─── The data
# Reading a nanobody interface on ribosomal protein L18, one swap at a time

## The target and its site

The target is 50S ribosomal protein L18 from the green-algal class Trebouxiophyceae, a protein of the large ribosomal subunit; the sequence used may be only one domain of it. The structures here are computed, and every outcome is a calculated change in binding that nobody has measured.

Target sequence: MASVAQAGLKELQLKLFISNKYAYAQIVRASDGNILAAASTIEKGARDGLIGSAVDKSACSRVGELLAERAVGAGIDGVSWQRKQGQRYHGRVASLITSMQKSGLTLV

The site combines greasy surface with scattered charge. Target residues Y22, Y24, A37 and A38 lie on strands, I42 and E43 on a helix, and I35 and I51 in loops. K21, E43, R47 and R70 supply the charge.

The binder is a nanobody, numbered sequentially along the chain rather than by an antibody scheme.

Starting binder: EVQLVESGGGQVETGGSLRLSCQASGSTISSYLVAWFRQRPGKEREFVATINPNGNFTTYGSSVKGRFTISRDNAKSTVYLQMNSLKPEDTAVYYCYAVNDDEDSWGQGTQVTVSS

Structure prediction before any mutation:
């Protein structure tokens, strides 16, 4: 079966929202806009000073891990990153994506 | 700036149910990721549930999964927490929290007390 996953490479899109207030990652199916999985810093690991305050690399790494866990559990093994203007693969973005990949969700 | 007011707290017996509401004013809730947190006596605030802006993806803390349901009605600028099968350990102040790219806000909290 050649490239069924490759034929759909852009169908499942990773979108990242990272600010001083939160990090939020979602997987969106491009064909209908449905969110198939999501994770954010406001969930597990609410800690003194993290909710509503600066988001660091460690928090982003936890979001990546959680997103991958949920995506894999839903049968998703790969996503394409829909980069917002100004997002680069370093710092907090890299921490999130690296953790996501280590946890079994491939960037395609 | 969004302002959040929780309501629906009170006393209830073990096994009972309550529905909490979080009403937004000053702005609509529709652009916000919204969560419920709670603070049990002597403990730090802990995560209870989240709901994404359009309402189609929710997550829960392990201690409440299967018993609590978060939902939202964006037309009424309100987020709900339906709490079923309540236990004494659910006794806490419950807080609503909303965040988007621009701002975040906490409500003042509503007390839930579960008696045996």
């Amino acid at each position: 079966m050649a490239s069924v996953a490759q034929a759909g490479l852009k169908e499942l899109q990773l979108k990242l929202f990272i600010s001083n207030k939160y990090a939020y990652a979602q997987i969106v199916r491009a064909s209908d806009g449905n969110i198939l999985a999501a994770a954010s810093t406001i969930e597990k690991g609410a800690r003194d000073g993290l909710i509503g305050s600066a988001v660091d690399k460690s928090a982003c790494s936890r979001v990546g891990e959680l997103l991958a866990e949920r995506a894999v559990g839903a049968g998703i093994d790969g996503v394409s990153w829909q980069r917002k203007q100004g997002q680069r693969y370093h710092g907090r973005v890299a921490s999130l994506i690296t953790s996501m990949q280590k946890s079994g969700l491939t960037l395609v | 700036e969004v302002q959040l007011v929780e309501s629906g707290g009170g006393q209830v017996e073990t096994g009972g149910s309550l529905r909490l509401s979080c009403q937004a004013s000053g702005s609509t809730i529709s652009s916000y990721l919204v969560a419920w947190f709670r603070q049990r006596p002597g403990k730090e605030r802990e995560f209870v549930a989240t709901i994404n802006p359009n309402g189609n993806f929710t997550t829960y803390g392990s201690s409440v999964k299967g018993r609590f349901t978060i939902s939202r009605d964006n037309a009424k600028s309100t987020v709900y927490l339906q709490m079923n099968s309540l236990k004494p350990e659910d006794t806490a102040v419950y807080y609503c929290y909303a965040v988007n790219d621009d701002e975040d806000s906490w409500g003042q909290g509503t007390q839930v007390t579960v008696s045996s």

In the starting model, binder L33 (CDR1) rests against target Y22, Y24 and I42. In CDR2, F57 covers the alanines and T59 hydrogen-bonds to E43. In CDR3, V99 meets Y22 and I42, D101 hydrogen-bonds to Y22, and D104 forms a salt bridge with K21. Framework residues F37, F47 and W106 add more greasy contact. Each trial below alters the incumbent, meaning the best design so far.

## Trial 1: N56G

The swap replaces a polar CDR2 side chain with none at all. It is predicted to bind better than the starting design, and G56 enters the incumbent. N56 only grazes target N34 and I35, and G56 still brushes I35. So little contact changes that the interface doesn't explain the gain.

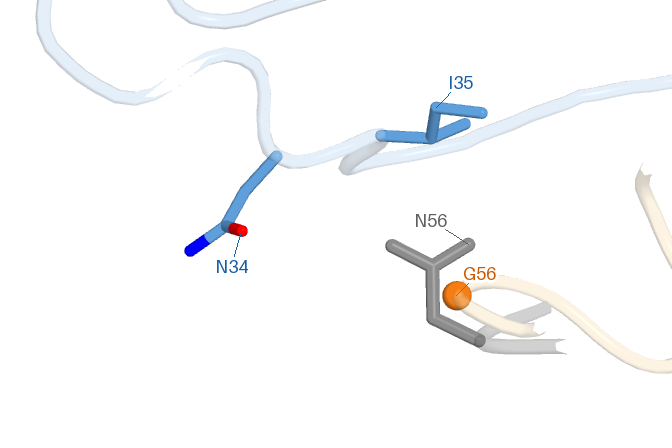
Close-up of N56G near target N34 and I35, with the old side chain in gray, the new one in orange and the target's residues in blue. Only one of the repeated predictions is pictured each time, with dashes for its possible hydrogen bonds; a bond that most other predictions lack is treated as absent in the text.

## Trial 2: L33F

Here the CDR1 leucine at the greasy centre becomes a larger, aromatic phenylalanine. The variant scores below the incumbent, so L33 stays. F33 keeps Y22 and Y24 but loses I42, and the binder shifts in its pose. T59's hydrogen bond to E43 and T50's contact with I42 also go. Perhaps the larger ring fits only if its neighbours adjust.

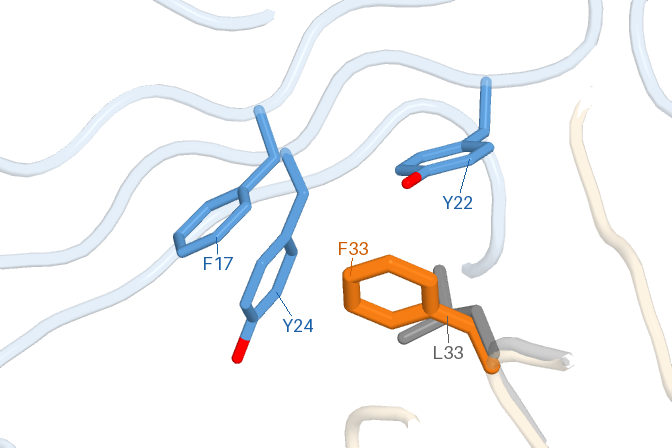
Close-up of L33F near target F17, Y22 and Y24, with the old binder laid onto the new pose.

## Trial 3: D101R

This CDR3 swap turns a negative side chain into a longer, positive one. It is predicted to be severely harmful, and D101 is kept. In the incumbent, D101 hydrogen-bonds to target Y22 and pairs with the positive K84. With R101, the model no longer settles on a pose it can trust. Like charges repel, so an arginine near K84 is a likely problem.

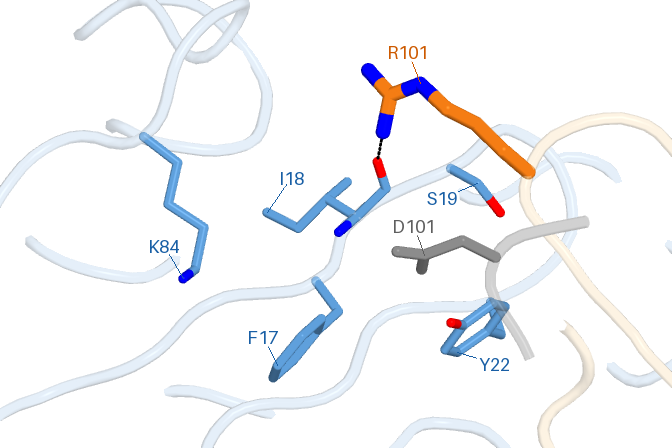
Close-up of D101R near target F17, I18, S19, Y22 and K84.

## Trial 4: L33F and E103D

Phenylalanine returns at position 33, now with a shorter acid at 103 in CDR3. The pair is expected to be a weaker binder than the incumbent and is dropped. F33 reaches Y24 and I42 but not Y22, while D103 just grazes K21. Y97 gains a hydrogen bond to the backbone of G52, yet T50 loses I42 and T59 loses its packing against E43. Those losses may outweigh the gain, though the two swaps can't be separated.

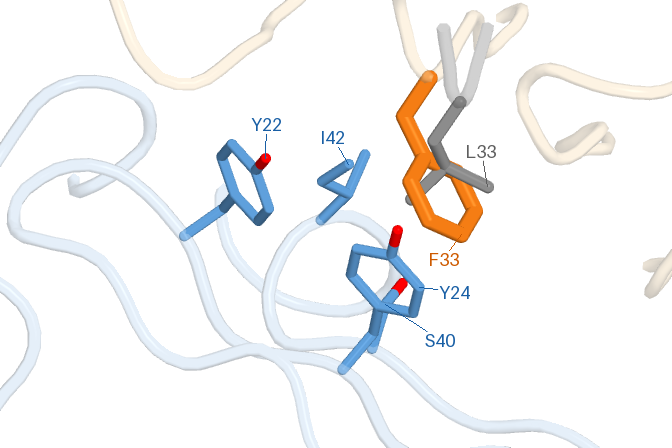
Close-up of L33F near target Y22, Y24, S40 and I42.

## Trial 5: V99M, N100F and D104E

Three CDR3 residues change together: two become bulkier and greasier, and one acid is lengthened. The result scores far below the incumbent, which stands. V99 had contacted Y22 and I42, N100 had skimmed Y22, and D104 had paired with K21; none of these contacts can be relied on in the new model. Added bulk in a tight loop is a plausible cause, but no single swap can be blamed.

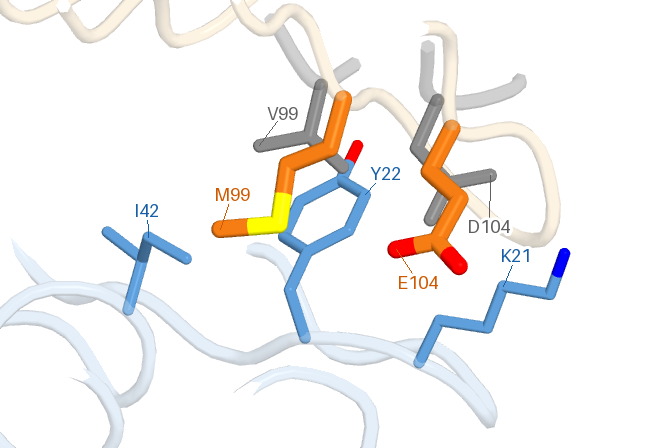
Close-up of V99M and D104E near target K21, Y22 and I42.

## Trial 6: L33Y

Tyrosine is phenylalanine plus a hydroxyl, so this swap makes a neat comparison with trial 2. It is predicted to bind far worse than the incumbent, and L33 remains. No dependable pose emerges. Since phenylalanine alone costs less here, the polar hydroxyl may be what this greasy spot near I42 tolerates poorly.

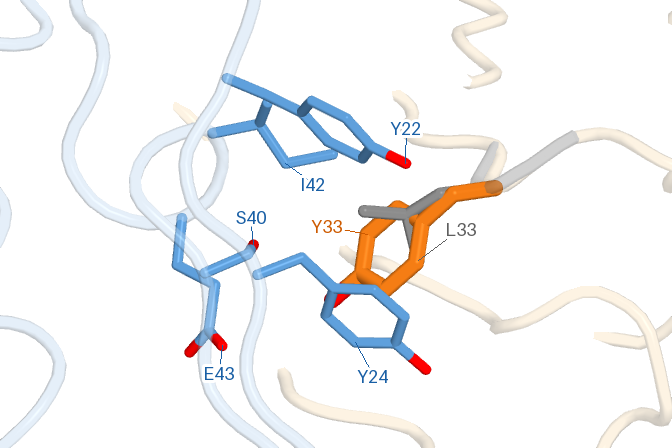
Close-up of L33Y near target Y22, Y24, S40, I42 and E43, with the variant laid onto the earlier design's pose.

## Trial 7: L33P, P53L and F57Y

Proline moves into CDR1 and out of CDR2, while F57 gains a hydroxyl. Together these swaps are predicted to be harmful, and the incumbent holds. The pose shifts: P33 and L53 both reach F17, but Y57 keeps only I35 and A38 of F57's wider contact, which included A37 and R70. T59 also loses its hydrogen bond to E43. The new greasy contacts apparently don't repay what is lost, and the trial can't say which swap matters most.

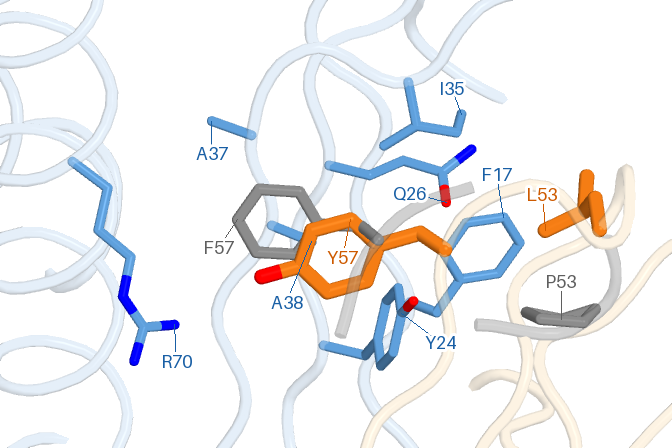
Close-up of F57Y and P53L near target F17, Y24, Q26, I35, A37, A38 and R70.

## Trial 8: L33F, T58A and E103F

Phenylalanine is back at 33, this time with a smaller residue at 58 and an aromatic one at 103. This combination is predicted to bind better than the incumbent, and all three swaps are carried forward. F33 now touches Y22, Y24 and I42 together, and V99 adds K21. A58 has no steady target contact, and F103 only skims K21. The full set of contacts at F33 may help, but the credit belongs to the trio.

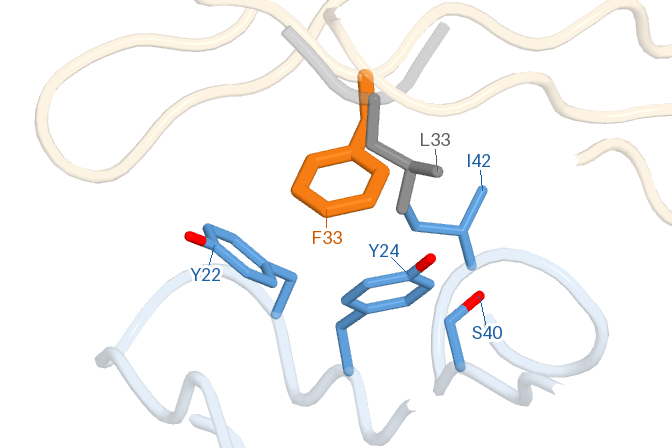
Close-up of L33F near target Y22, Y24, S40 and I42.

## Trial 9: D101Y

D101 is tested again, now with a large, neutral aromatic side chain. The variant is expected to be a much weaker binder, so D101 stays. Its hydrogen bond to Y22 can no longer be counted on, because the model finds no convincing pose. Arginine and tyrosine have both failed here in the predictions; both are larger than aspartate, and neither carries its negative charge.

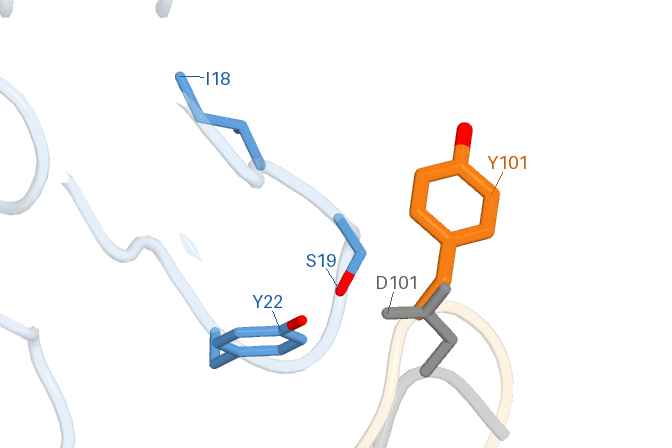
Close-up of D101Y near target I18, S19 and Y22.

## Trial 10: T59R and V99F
──────
Please print exactly what appears from the first line of the data through the line with "Structure prediction before", including both of those lines and nothing past them.

▶ [Output]:
# Reading a nanobody interface on ribosomal protein L18, one swap at a time

## The target and its site

The target is 50S ribosomal protein L18 from the green-algal class Trebouxiophyceae, a protein of the large ribosomal subunit; the sequence used may be only one domain of it. The structures here are computed, and every outcome is a calculated change in binding that nobody has measured.

Target sequence: MASVAQAGLKELQLKLFISNKYAYAQIVRASDGNILAAASTIEKGARDGLIGSAVDKSACSRVGELLAERAVGAGIDGVSWQRKQGQRYHGRVASLITSMQKSGLTLV

The site combines greasy surface with scattered charge. Target residues Y22, Y24, A37 and A38 lie on strands, I42 and E43 on a helix, and I35 and I51 in loops. K21, E43, R47 and R70 supply the charge.

The binder is a nanobody, numbered sequentially along the chain rather than by an antibody scheme.

Starting binder: EVQLVESGGGQVETGGSLRLSCQASGSTISSYLVAWFRQRPGKEREFVATINPNGNFTTYGSSVKGRFTISRDNAKSTVYLQMNSLKPEDTAVYYCYAVNDDEDSWGQGTQVTVSS

Structure prediction before any mutation:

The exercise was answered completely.